Donald Trump’s secretary of agriculture boasted about falling egg costs in a Fox Information interview Monday, contradicting prior predictions from her personal division that egg costs would rise by a whopping 41.1% this 12 months.
Brooke Rollins advised host Brian Kilmeade that the price of eggs has “come down 44% since Trump took office.”
And whereas Rollins’ declare might need a hoop of fact, it’s not true for most individuals’s wallets simply but. NPR studies that whereas the wholesale worth of eggs has decreased, the value tags on the grocery retailer haven’t budged.
This isn’t the primary time Rollins has gave the impression to be out of contact with what’s impacting the American individuals, although.
When egg costs started to skyrocket because of the ongoing H5N1 hen flu epidemic, individuals have been disgruntled over the costs and pissed off that they couldn’t appear to search out eggs on grocery retailer cabinets as a result of for the reason that begin of 2025, over 30 million egg-laying birds have been killed in an effort to comprise the virus.
In response to the shortage of eggs and chickens, Rollins instructed that individuals begin elevating their very own chickens.
“I think the silver lining for all this is how do we in our back yards—we’ve got chickens too in our back yard—how do we solve something like this. And people are sort of looking around and thinking, ‘Wow maybe I could get a chicken in my back yard and it’s awesome,'” she mentioned throughout an interview on “Fox and Friends.”

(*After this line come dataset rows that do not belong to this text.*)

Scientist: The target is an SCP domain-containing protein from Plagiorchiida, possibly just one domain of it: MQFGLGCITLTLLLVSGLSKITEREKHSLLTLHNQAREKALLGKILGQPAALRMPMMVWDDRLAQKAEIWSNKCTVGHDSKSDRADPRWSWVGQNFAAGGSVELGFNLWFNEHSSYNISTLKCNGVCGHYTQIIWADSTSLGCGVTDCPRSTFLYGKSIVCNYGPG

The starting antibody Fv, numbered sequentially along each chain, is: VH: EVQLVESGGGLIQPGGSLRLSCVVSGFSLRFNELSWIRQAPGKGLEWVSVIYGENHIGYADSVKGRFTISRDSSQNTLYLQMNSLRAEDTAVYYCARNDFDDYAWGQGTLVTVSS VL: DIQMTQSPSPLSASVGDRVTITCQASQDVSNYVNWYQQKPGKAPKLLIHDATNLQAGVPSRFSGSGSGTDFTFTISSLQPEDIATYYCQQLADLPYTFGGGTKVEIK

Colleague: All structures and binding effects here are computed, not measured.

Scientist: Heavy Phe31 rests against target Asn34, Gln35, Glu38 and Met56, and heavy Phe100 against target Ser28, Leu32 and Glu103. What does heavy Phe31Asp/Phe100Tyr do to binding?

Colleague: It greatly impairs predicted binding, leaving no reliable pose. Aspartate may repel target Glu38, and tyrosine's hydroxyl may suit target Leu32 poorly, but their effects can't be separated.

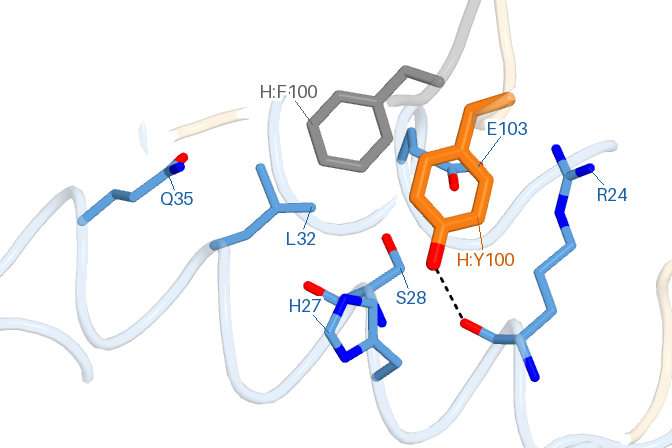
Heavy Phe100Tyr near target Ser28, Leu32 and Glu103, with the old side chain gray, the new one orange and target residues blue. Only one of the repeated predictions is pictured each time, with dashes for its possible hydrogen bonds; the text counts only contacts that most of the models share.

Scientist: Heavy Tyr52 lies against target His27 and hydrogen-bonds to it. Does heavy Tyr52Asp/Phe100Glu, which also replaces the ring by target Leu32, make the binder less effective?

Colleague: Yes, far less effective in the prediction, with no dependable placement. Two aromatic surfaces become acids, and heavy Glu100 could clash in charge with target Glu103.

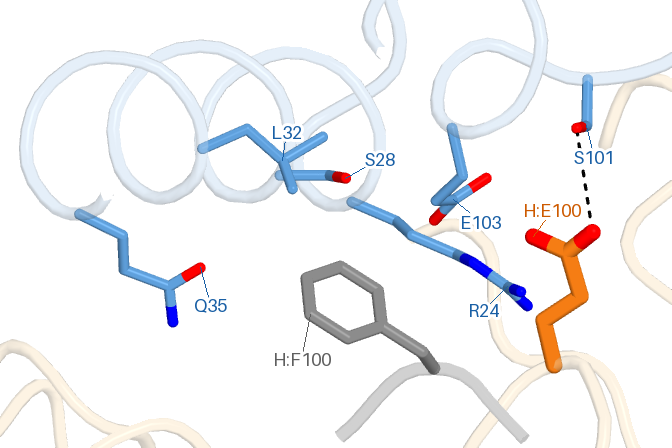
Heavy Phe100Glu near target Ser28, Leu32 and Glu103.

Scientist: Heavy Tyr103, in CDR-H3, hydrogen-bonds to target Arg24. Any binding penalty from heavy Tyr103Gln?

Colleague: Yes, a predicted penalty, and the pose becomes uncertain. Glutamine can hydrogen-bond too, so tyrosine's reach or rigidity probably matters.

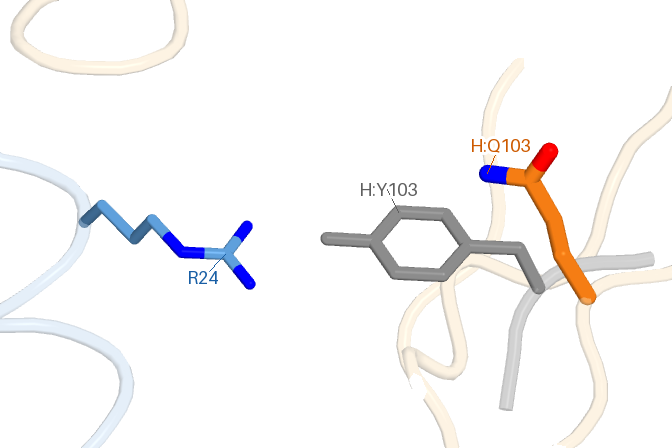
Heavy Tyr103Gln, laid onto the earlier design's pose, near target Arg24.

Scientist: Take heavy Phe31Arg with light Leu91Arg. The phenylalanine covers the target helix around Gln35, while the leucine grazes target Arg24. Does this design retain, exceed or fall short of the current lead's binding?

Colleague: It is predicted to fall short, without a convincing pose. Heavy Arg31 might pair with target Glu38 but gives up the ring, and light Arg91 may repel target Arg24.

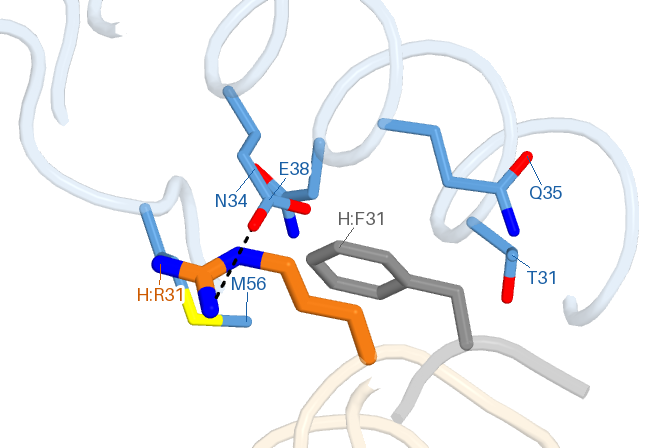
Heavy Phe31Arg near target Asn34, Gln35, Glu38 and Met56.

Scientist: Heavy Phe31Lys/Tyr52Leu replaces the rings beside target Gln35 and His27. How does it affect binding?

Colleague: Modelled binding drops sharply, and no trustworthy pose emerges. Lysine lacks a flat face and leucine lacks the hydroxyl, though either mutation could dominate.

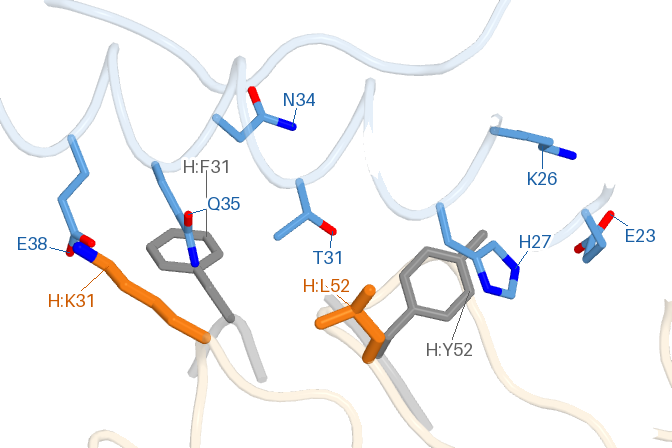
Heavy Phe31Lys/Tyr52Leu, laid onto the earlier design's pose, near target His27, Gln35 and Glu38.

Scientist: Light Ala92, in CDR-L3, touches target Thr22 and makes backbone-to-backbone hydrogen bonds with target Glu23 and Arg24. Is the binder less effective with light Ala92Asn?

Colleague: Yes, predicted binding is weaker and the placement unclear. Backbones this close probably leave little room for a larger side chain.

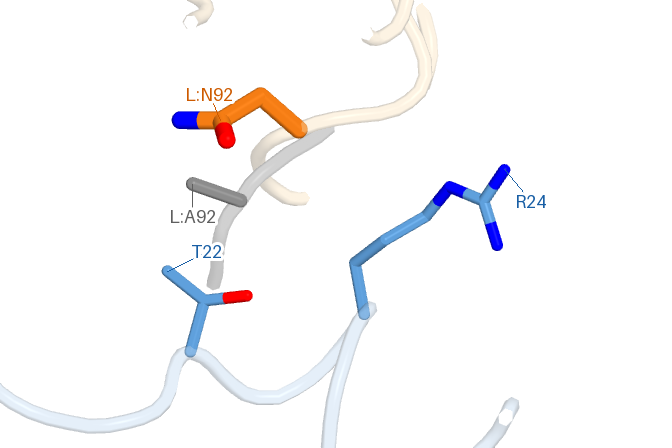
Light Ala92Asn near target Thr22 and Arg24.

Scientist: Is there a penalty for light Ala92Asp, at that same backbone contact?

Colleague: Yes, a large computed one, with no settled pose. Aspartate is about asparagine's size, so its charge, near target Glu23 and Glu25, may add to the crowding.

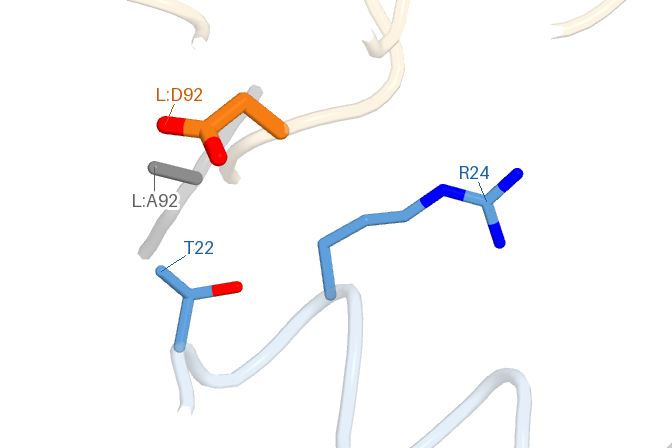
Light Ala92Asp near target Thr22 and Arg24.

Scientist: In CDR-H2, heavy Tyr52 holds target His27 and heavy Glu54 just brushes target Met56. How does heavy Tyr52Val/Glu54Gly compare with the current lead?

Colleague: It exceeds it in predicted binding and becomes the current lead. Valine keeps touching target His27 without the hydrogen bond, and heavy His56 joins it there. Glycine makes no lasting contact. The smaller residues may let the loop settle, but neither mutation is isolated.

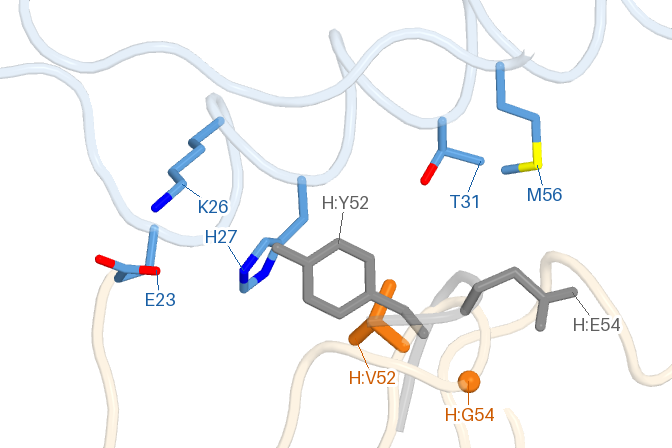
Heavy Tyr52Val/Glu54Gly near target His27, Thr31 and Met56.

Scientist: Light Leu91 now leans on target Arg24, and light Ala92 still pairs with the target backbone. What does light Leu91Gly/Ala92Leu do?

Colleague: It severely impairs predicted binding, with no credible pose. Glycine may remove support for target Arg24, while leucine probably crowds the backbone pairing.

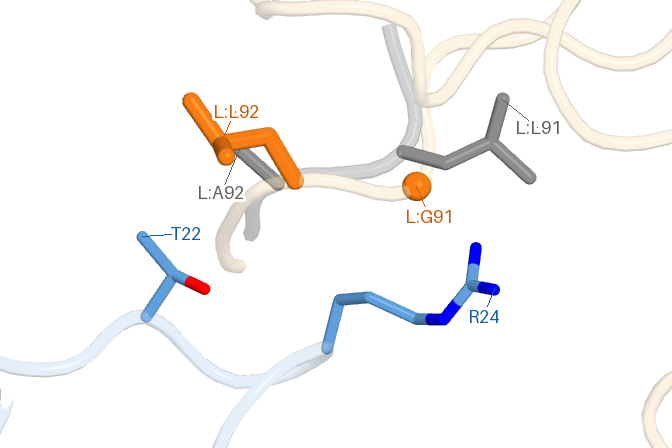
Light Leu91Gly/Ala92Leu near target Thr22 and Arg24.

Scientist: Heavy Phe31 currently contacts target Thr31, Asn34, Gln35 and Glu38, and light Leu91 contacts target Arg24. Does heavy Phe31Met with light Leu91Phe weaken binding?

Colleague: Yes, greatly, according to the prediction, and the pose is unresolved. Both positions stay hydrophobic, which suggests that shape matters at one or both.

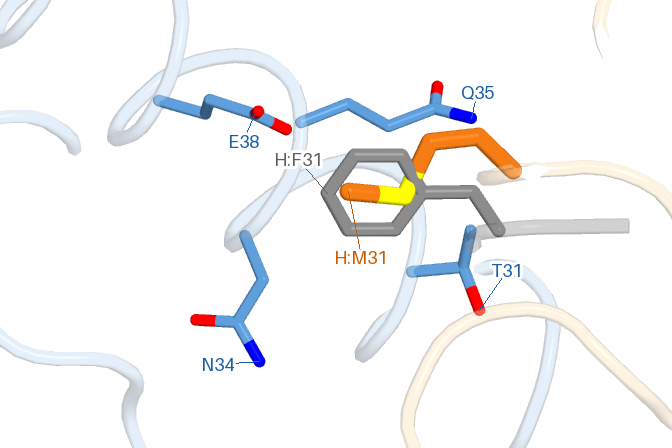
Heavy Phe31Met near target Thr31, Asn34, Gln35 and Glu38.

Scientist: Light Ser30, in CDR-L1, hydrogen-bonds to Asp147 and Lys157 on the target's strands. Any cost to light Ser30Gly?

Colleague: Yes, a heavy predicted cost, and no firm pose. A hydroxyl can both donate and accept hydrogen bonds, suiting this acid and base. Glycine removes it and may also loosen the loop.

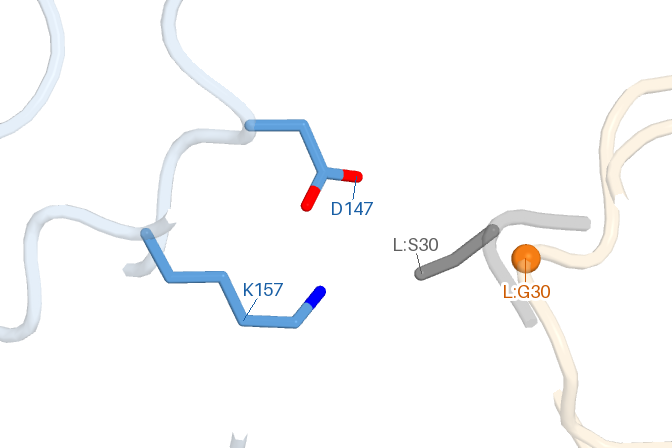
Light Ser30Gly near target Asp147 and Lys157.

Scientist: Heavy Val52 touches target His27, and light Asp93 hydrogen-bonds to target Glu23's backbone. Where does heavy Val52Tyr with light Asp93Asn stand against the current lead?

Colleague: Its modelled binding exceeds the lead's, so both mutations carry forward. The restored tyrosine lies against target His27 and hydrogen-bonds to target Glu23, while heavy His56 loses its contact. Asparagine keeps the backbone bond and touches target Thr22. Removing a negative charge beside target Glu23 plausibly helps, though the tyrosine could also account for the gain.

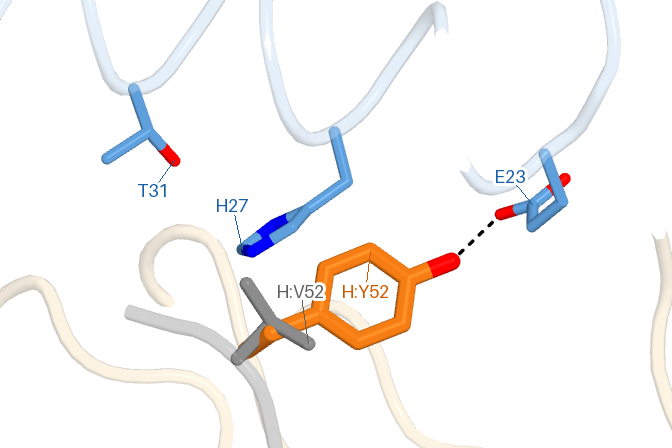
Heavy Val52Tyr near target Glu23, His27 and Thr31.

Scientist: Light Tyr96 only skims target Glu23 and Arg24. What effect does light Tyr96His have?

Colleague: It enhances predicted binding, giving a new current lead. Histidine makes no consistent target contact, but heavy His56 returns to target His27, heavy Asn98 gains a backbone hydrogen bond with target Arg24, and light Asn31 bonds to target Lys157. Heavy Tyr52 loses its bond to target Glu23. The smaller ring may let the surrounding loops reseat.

Rollins additionally missed the mark when the Trump administration pulled $1 billion in funding for colleges and meals banks to buy meals from native farms. Regardless of this system benefiting youngsters’s well being and the pockets of the farmers who overwhelmingly voted for Trump, the administration determined to ax it altogether.
In an try and defend the choice, Rollins went on Fox Information (once more) and delivered a rambling, seemingly transphobic justification for the cuts.
Rollins in contrast this system supposed to feed youngsters to a different axed program that allegedly gave funding to educate transgender farmers about “food justice.”
She referred to as this an “effort by the left to spend taxpayer money that was not necessary.”
Nevertheless, in the identical Monday interview with Kilmeade, she acknowledged that one of many president’s largest voter bases is being hit hardest by his commerce conflict.
“There may be some bumpy times ahead,” Rollins mentioned. “There’s no doubt these farmers are concerned but there’s also no doubt these farmers believe in president Trump’s vision and in his leadership. No group has been more with the president from the beginning.”

Trump-supporting farmers in South Dakota are already feeling the ache—and a few of them have already gone to their elected representatives to plead for assist.
On March 4, farmers in Sioux Falls urged Sen. John Thune to finish the commerce conflict sooner reasonably than later. Whereas they’re hopeful that the president they voted for will ship, farmers are seeing their earnings dwindle.
“(Tariffs) will hurt our pocketbooks, obviously,” Rodney Koch, a soybean farmer north of Sioux Falls, advised Dakota Information Now. “But will we come out of it better in the long run? That’s the hope.”
Trump damage farmers with a related commerce conflict throughout his first administration. That point, he gave his voter base a bailout. This time—as Elon Musk’s so-called Division of Authorities Effectivity groups up with the GOP-controlled Home and Senate to make large cuts to the federal government’s price range—there’s no bailout in sight.
Scott VanderWal, president of the South Dakota Farm Bureau, advised Dakota Information Now that his bureau members are keen to deal with some “temporary pain” as long as they see some profit “on the other end.”
“But we’ve been careful to help the administration understand that with the current ag economy, we would prefer that the president uses the tariffs sparingly,” VanderWal mentioned.